Contentment & Powerball

Of course, there is great gain in godliness combined with contentment; for we brought nothing into the world, so that we can take nothing out of it; but if we have food and clothing, we will be content with these. But those who want to be rich fall into temptation and are trapped by many senseless and harmful desires that plunge people into ruin and destruction. For the love of money is a root of all kinds of evil, and in their eagerness to be rich some have wandered away from the faith and pierced themselves with many pains.

1 Timothy 6:6-11

Did someone win the 1.5 billion dollar Powerball Lottery prize? The obscene payoff was still available yesterday and lots of Canadians were figuring out how to get tickets for this American lottery. CBC radio had someone on to explain what the tax implications of a win in Canada would be, and how to best invest the money in the short term. The odds are millions to one of winning, but it's best to be prepared.

We ended up chatting about this at the breakfast table after we heard the segment. Given that we never buy tickets for any lottery our odds of winning are absolutely nil, but it sparked a conversation. I wondered if our basic values for life, rooted in our Christian faith, would be immediately and forever altered. Ruth wasn't convinced they would be, but I couldn't imagine they wouldn't. We can say all we like about making family comfortable and giving to charitable causes if we won big, but we aren't built for that sort of wealth. Many wealthy people are philanthropists, and I appreciate their generosity. Still, I have to pay attention to Jesus' admonitions about accumulating stuff, and what it does to us.

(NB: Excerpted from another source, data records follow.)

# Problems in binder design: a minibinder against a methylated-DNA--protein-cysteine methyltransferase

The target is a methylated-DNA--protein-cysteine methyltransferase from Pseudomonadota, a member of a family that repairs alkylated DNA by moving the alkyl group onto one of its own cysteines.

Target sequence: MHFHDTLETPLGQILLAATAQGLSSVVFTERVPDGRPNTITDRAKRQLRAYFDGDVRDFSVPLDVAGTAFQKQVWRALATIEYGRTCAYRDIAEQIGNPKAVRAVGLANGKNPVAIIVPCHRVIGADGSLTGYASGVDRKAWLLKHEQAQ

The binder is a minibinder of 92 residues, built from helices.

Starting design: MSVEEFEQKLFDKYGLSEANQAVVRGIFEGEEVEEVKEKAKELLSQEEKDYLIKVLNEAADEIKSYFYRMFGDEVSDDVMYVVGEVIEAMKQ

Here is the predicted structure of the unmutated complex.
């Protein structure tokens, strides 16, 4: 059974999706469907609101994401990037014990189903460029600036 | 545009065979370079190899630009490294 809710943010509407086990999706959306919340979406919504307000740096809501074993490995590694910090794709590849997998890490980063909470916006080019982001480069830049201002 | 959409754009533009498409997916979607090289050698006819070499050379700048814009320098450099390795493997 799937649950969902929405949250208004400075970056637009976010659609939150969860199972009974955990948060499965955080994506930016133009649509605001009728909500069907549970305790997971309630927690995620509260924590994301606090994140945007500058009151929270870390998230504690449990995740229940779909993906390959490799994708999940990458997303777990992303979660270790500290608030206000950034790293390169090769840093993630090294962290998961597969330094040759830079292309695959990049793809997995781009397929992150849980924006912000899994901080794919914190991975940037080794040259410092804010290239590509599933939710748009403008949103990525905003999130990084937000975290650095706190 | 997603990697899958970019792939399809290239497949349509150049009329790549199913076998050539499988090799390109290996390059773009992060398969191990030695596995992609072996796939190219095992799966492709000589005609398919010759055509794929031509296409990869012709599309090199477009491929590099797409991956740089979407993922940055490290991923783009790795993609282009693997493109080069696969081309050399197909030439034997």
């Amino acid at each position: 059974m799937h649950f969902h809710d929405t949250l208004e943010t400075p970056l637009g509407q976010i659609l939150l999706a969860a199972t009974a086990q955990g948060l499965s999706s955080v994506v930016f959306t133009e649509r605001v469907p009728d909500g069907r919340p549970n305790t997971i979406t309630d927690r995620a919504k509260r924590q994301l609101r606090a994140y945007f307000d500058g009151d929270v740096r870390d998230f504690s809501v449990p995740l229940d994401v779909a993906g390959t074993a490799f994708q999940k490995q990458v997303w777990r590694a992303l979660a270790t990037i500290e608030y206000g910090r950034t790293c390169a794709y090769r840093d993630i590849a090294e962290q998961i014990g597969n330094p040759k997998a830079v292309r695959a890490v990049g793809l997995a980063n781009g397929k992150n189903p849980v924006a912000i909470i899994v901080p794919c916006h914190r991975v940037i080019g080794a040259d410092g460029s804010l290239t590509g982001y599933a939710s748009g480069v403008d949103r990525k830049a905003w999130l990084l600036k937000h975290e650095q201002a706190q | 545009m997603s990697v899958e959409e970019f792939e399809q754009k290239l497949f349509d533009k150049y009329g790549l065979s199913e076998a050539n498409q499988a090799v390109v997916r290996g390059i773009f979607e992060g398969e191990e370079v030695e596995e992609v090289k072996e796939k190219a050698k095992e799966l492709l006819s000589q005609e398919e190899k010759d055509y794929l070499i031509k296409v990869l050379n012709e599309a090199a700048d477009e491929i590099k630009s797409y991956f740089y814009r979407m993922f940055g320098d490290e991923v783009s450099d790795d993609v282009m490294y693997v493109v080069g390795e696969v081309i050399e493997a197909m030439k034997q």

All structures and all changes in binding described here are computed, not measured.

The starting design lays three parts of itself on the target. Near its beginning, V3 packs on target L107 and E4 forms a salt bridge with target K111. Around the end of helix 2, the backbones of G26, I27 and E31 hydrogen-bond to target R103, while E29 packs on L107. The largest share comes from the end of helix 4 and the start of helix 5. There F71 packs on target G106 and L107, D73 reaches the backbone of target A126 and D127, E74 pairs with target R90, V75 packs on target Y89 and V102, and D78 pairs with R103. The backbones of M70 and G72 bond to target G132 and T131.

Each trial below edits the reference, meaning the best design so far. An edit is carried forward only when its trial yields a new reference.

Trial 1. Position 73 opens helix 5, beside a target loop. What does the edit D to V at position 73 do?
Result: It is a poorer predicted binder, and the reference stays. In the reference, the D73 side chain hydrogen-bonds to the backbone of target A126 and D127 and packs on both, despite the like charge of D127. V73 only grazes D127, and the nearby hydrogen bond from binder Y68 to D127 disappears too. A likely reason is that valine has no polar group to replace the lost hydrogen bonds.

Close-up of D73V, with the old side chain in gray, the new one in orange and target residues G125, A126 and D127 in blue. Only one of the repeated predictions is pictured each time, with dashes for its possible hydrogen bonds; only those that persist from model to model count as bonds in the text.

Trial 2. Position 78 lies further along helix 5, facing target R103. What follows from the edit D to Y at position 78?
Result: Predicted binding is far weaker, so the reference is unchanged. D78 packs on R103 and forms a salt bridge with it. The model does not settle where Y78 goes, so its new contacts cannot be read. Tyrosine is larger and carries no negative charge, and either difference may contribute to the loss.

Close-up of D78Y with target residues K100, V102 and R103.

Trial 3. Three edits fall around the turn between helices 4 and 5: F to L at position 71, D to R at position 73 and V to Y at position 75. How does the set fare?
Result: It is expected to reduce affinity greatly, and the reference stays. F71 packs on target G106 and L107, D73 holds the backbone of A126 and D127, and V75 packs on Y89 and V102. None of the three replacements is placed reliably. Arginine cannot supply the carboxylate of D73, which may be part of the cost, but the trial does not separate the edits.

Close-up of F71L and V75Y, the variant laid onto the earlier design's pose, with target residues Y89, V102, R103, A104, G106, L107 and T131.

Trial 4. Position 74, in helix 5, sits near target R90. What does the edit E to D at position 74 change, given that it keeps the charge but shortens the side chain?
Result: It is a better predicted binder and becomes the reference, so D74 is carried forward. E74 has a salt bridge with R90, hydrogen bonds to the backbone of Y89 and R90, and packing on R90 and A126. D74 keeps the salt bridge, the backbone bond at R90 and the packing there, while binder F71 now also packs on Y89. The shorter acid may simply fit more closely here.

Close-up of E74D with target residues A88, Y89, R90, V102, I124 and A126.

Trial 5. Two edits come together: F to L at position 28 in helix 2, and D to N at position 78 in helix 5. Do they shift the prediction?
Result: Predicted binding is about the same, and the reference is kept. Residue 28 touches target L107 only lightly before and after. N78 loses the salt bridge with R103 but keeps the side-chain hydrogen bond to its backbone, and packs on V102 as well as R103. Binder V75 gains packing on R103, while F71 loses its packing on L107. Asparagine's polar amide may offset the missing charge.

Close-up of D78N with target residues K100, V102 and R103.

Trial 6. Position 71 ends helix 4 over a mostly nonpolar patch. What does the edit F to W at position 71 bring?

It comes down to our expectations of a good life, and our perceptions of abundance and scarcity. I enjoy a wonderful middle class Canadian lifestyle and I hear Jesus' encouragement to be generous to those on the margins. Yet I can be greedy and acquisitive just the same. I'm not convinced that I would become a better person by suddenly becoming one of the wealthy elite.

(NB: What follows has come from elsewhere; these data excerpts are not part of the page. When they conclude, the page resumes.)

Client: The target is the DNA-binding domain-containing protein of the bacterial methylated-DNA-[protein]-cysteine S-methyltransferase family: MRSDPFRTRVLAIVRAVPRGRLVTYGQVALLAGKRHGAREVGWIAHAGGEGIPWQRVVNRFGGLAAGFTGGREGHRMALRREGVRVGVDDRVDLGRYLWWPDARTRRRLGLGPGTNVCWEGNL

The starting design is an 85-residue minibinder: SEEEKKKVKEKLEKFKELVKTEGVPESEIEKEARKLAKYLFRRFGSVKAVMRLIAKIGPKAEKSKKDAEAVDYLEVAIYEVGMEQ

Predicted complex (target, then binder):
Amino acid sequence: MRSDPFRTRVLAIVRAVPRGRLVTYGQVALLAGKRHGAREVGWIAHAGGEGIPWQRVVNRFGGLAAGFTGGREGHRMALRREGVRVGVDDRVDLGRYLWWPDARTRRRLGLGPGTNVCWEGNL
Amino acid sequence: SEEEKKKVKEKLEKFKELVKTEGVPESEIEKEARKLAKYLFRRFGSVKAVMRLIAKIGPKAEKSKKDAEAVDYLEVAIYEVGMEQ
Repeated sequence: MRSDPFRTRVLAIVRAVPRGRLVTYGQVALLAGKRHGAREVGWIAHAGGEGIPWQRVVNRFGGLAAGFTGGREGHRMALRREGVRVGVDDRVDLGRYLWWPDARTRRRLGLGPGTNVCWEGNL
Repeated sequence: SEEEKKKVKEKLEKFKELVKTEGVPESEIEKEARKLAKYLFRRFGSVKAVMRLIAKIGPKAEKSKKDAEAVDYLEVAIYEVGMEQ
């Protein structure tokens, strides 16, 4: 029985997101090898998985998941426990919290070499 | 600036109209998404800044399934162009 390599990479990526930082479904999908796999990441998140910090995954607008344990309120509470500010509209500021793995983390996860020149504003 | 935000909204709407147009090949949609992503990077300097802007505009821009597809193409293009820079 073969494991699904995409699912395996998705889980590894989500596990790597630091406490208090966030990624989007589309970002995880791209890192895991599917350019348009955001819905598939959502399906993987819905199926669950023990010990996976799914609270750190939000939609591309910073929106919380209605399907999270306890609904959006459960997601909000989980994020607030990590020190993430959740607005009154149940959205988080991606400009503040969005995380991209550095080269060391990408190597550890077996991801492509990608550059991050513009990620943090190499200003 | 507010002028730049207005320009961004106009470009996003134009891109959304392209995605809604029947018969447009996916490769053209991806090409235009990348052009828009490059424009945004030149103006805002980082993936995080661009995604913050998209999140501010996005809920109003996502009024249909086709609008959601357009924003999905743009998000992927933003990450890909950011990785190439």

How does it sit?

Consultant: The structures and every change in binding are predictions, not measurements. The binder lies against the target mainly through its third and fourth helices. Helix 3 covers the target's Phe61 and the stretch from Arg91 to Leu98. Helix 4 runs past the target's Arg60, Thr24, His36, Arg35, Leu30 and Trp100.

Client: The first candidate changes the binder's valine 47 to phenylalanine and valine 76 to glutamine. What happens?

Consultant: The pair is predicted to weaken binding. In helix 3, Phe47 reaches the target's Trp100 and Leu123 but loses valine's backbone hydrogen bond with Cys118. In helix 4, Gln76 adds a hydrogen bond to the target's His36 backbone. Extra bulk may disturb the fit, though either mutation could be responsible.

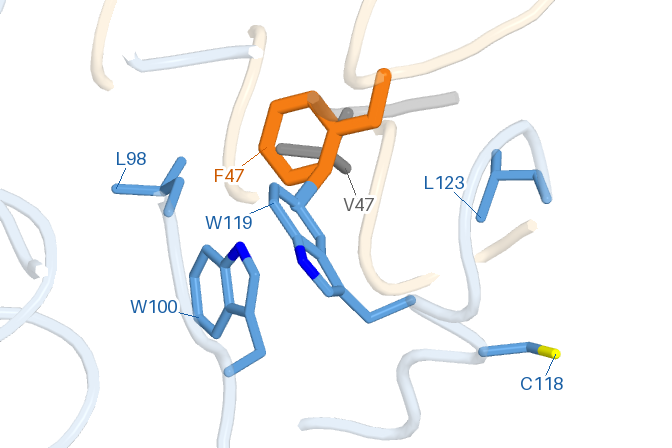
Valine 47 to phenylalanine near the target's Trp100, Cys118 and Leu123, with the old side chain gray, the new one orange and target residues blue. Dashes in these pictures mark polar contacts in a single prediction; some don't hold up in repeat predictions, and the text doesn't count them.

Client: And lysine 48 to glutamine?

What about you? Could you handle big-time wealth? Do you fantasize about striking it big? Are you content with what you have?


roger said...

I have to admit to playing the lottery occasionally. We are happy, but we also see how much good we could do if we struck it big. My wife works with a lot of children who have physical or mental disabilities, and some of them have some real challenges at home. It would be nice to help out those children and their families.

Of course, we would take a holiday and spend some ourselves, but you could really change some lives with so much money. As much as I love sports, I sometimes imagine the incredible effect that would result if all those millionaire athletes were to give even 1% of their earnings to charity. Just how many millions do they need?

David Mundy said...

I'm convinced that the world will be bettered by a million people giving $100 a whole lot faster than one person giving a hundred million dollars. After all, those of us who live middle class lifestyles in this country have won the lottery, and we should respond accordingly. I've had several congregants win substantial amounts through the years -- at least two winning more than $100,000. They weren't exactly lavish in spreading it around. Just some thought!

Judy said...

If I won a lottery, David, our sanctuary would get painted immediately!But I don't buy tickets either!